In June 2015, Ms Logan headed the IHREC delegation attending the 55th session of the United Nations Committee on Economic, Social and Cultural Rights in Geneva, where she presented the Commission’s assessment on the Irish State’s compliance with the International Covenant on Economic, Social and Cultural Rights.
In the decade prior to her appointment, Ms Logan served as Ireland’s first Ombudsman for Children, accounting directly to the Oireachtas. Key areas of investigation by the Ombudsman for Children’s Office during her tenure included a multi-agency review of child death and own-volition systemic investigation into state compliance with child protection policy.
In accordance with its remit as a national human rights institution for children, Ms Logan progressed the rights of children without parental care, in particular separated children, children in care and children deprived of their liberty.
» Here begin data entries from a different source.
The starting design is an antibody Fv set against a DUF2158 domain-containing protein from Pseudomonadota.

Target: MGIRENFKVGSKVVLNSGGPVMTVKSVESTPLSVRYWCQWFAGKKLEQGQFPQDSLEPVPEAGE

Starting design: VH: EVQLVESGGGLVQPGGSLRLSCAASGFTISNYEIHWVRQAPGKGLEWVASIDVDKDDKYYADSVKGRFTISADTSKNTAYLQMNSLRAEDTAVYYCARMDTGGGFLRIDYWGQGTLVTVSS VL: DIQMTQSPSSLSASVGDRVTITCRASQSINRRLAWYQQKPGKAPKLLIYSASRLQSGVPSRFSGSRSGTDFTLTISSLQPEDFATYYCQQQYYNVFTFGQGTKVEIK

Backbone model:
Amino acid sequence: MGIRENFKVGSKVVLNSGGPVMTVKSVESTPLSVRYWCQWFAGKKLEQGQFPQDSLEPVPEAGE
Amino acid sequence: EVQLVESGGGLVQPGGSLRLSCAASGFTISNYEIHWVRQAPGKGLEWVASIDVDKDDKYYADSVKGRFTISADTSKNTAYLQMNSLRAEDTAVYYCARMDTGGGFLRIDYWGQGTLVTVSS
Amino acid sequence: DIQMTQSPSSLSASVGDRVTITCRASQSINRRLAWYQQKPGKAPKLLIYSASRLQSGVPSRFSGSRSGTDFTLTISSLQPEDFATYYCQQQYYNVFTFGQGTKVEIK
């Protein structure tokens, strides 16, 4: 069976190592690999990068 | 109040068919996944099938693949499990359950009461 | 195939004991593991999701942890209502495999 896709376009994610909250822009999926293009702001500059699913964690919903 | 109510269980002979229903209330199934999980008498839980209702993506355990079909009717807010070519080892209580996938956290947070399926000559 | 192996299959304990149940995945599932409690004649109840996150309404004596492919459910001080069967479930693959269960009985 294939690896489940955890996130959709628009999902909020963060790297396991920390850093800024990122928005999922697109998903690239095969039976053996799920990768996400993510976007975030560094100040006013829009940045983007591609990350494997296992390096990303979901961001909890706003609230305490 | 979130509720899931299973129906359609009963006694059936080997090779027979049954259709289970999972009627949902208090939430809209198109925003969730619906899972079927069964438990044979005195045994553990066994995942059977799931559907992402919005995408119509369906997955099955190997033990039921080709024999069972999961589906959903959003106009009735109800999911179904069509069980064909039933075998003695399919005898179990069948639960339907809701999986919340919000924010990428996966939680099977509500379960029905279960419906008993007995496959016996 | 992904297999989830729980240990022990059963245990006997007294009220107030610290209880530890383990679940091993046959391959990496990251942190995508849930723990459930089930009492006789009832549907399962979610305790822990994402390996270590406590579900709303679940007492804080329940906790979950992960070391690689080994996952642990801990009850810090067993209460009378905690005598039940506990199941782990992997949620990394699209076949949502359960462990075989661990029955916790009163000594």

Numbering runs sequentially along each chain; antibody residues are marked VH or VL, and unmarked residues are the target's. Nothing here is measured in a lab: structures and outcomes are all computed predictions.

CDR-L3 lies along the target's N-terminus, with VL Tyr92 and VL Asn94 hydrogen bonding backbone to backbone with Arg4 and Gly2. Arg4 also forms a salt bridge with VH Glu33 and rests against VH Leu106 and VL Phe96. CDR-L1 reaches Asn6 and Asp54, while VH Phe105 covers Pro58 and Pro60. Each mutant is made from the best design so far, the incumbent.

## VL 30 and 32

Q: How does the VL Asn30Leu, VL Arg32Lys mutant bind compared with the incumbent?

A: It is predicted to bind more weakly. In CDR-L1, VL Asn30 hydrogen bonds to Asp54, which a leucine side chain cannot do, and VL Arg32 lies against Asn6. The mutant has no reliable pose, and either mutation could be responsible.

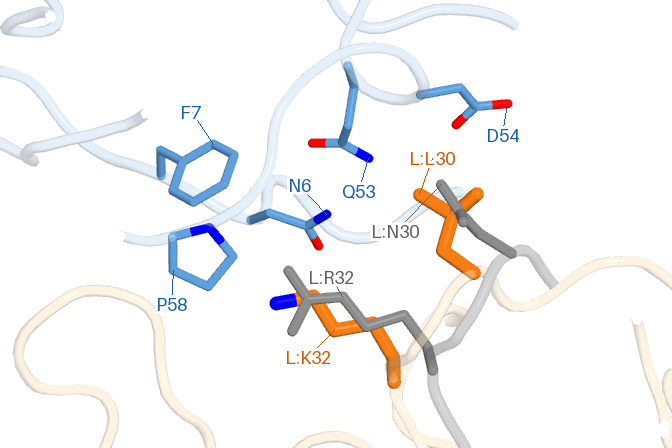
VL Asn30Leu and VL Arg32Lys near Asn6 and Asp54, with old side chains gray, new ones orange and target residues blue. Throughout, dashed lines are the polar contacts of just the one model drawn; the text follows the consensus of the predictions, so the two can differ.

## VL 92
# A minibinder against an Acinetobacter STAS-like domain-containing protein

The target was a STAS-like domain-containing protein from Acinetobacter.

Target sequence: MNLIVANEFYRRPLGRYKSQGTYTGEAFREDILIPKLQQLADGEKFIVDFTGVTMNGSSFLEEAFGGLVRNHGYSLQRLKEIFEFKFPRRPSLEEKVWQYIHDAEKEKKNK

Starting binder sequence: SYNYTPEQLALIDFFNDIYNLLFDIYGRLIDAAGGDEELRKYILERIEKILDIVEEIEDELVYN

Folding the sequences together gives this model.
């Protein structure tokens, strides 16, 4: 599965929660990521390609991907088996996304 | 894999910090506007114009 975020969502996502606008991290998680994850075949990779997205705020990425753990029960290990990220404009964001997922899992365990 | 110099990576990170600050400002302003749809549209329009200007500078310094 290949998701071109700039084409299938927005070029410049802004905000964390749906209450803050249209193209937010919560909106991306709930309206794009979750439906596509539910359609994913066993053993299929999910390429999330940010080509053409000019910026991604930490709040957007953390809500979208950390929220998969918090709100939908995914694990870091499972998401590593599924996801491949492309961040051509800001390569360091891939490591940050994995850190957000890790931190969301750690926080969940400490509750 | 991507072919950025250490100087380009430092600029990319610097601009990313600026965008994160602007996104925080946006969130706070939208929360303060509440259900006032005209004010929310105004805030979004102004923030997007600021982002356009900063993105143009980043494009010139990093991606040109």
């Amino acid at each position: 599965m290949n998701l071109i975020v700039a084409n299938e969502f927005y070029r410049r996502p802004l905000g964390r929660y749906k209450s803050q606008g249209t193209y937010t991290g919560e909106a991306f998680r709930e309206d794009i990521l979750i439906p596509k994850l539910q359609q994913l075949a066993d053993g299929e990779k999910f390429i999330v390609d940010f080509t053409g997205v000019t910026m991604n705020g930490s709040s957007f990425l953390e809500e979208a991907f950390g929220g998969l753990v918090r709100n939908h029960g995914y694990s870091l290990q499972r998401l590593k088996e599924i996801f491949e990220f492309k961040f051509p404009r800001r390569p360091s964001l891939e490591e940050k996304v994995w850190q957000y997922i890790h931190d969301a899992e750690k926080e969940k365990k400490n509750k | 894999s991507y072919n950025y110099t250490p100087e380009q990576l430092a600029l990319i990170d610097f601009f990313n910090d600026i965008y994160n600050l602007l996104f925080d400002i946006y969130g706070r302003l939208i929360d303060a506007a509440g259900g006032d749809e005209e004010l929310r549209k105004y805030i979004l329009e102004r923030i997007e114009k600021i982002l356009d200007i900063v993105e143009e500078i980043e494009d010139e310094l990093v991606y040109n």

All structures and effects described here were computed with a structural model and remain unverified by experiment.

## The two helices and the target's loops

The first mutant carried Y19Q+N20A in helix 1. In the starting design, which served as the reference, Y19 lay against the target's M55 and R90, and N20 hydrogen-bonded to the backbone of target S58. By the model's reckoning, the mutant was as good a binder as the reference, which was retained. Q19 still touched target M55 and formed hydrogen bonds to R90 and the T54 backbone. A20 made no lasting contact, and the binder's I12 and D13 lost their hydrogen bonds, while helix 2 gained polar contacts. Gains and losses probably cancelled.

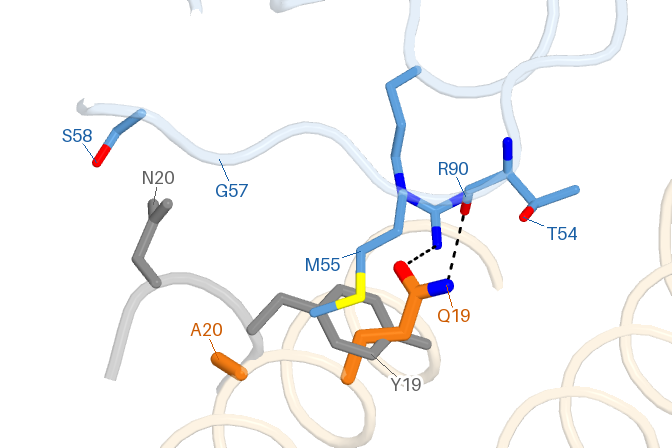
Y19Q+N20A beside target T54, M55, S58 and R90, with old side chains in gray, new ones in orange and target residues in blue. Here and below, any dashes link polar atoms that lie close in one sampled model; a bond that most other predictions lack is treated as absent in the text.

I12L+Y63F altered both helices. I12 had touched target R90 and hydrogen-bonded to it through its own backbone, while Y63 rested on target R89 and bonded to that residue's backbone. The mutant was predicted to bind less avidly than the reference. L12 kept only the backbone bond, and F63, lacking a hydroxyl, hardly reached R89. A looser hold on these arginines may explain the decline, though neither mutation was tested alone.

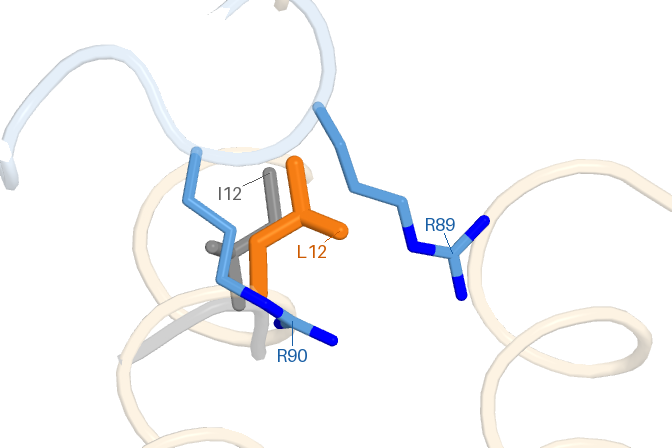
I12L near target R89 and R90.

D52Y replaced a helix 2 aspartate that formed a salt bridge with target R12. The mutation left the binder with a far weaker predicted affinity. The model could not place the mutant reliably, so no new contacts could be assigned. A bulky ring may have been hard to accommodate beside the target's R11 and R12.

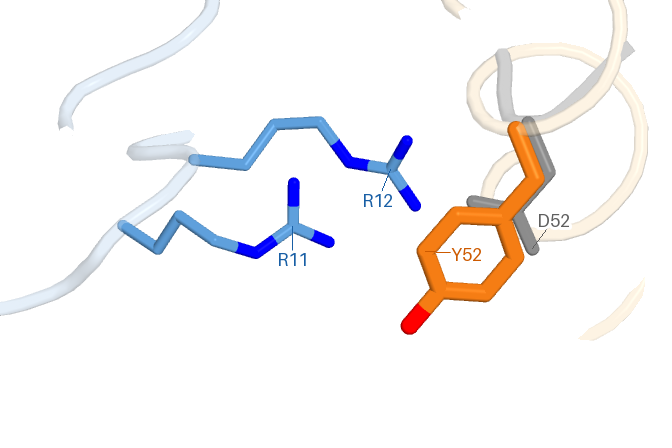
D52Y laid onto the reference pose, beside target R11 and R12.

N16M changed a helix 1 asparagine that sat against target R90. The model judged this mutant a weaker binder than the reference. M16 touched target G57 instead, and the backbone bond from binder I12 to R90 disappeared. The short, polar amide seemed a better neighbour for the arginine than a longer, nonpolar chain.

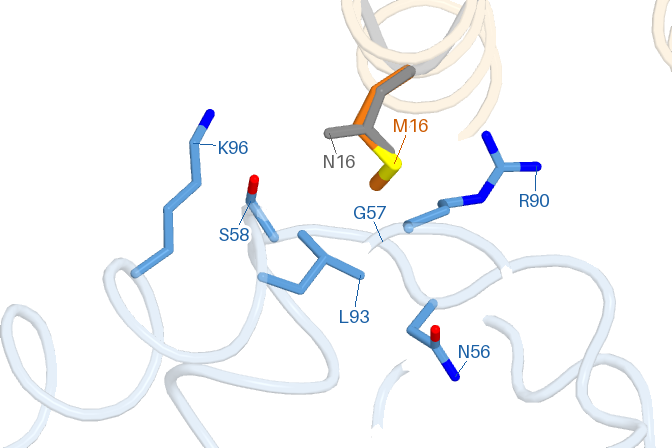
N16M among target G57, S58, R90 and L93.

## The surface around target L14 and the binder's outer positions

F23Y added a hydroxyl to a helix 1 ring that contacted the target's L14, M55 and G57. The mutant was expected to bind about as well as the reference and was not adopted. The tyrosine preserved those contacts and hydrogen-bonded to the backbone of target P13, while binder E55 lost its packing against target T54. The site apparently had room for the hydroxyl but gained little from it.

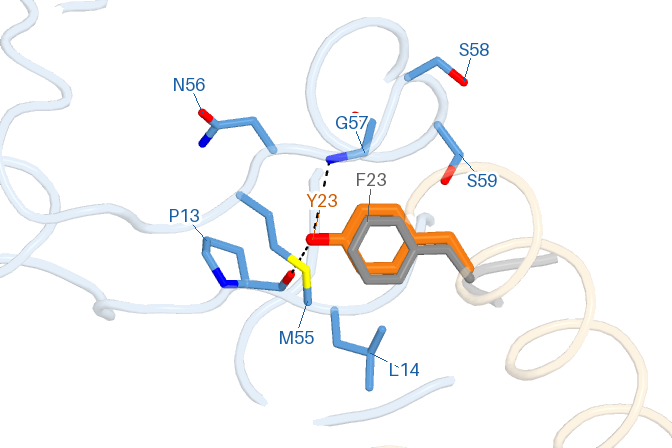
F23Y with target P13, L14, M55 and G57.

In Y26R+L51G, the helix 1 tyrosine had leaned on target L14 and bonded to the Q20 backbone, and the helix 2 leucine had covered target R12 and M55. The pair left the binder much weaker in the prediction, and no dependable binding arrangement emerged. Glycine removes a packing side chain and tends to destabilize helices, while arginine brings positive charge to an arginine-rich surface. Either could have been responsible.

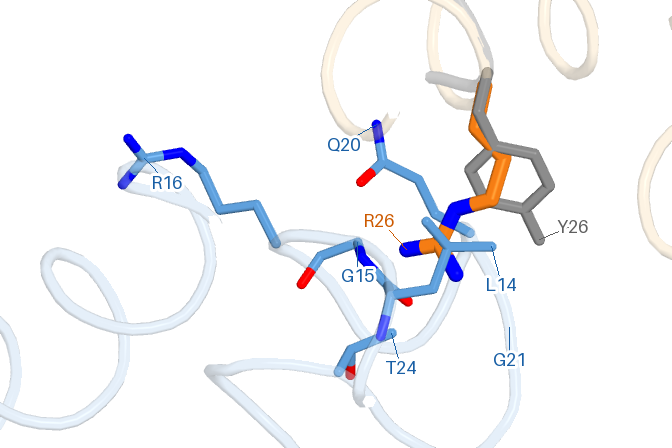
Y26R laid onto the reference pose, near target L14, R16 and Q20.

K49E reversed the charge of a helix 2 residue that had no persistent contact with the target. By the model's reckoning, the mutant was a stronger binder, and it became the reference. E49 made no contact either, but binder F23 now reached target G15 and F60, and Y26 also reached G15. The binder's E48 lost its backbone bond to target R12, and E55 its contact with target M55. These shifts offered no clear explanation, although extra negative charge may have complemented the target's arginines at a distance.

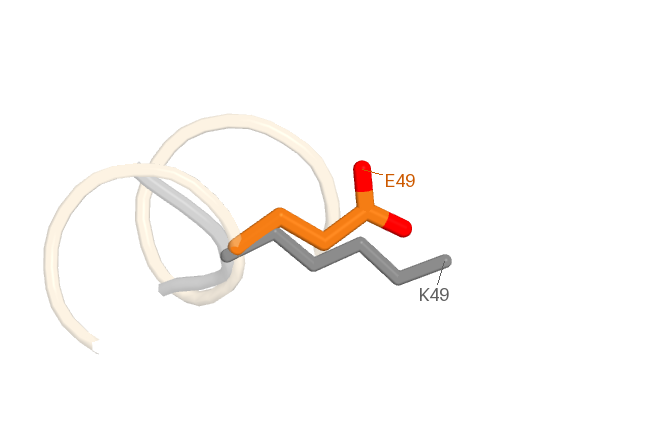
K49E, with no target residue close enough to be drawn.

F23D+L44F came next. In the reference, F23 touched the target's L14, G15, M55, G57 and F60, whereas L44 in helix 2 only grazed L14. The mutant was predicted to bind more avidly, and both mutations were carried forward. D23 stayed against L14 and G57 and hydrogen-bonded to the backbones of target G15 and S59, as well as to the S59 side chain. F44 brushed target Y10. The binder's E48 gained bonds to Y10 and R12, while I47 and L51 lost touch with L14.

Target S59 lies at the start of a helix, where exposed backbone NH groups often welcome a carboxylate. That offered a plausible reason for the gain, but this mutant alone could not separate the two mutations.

Over her period in the Ombudsman for Children’s Office, Ms Logan advocated an amendment to the Irish Constitution to further enhance the rights of children.
In 2008, she was appointed by her peers to the position of President of the European Network of Ombudsmen for Children, a network of 40 Ombudsman for Children Offices across Council of Europe member states and remained on the executive until September 2011.
In 2013 she was appointed in a personal capacity by the Minister for Justice to undertake a statutory inquiry into the taking into care of two children from two Roma families by An Garda Síochána.
She has twenty five years management experience in Ireland and the UK. For six years preceding her appointment as Ombudsman for Children, she held two senior positions in public administration: Director of Nursing at Crumlin Children’s Hospital and Director of Nursing at Tallaght Hospital, following her time as Directorate Manager in Great Ormond Street Hospital London.
In 2015, Ms Logan accepted an honorary Degree of Doctor of Laws (LLD) from National University of Ireland, Maynooth. Ms Logan graduated from Queens University with an LLM in Human Rights Law, University College Dublin with an MBA and Diploma in Mediation, and from City University London with an MSc in Psychology.